[Source data]
--------------------

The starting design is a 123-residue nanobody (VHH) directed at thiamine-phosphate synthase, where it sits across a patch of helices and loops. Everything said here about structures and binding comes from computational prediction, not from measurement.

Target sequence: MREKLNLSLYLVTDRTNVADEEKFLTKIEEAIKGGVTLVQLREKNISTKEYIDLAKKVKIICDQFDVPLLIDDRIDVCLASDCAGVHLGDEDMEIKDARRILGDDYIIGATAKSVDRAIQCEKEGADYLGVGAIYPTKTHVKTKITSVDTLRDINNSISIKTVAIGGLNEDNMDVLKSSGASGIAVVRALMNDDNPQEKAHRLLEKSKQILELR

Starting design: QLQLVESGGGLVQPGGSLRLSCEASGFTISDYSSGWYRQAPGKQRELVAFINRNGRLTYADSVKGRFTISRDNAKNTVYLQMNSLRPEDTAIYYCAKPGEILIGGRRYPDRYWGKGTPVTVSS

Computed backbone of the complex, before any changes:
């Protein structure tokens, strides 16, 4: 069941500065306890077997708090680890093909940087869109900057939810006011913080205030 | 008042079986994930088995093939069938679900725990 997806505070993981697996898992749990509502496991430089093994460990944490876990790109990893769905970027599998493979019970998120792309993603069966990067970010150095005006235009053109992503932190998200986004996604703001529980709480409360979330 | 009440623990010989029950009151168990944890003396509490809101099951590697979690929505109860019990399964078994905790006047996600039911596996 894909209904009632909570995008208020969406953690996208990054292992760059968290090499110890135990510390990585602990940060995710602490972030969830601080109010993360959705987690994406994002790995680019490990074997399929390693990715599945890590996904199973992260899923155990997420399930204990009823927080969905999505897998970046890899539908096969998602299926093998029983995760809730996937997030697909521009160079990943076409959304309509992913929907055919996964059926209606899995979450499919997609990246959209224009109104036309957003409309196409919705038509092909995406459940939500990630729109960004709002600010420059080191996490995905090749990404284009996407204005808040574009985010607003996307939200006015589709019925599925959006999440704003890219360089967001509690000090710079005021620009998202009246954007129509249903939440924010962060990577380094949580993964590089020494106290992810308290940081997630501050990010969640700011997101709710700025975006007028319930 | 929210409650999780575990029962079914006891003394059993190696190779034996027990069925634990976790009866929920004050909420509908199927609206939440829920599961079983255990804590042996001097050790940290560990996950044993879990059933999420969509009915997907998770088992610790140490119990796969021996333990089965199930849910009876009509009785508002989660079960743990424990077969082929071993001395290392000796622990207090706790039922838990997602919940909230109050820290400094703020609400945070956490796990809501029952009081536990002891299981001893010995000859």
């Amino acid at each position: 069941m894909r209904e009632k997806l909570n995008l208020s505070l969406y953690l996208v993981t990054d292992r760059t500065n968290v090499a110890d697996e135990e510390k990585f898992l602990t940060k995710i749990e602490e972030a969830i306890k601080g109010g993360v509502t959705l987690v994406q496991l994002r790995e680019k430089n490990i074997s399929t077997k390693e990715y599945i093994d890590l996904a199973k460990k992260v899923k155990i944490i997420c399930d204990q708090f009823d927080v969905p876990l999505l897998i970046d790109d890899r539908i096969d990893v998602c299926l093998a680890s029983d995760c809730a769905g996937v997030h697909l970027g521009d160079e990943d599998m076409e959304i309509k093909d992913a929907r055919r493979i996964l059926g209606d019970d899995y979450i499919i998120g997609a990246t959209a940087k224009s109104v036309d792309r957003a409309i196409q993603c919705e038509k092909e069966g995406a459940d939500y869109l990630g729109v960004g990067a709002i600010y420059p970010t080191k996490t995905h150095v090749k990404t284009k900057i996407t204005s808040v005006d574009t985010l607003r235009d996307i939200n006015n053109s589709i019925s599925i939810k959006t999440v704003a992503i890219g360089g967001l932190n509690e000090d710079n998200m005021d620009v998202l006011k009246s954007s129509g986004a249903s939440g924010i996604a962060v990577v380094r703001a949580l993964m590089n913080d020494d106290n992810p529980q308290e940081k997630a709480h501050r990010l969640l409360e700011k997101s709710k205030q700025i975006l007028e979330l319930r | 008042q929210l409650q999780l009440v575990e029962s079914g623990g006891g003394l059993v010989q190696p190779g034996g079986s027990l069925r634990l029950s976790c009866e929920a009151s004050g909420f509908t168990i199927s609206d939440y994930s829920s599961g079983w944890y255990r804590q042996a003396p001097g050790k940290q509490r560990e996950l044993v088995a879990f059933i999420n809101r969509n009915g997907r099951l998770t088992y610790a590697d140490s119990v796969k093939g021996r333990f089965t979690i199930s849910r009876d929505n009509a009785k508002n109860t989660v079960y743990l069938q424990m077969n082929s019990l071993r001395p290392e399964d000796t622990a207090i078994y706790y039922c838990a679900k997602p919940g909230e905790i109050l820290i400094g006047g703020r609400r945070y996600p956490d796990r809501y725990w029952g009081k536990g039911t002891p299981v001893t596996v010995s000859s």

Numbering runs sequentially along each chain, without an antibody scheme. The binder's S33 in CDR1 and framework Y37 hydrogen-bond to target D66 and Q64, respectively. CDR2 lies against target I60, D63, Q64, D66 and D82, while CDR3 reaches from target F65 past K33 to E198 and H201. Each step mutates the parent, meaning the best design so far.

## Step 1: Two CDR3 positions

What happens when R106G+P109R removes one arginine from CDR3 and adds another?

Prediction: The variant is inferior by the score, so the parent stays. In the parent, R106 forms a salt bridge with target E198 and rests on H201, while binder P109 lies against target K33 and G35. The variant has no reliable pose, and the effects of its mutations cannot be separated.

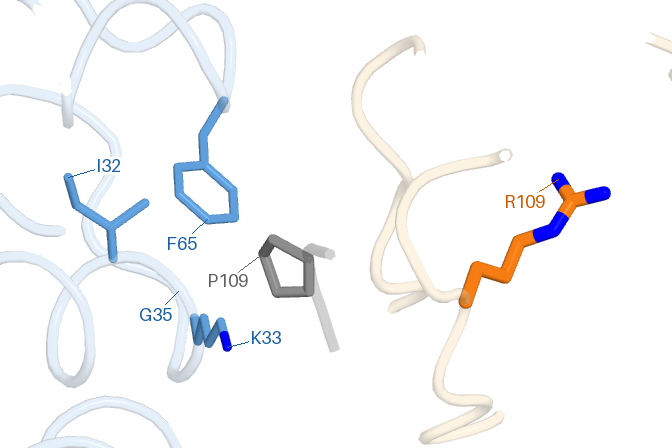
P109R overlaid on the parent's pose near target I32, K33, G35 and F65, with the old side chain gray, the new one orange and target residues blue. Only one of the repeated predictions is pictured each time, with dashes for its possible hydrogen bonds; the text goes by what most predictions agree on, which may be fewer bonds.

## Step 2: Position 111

--------------------

### Your instructions
All that belongs in your answer is the stretch of entries above from the line with "What happens when" through the line with "Prediction: The variant", printed exactly.

### Result of the exercise
What happens when R106G+P109R removes one arginine from CDR3 and adds another?

Prediction: The variant is inferior by the score, so the parent stays. In the parent, R106 forms a salt bridge with target E198 and rests on H201, while binder P109 lies against target K33 and G35. The variant has no reliable pose, and the effects of its mutations cannot be separated.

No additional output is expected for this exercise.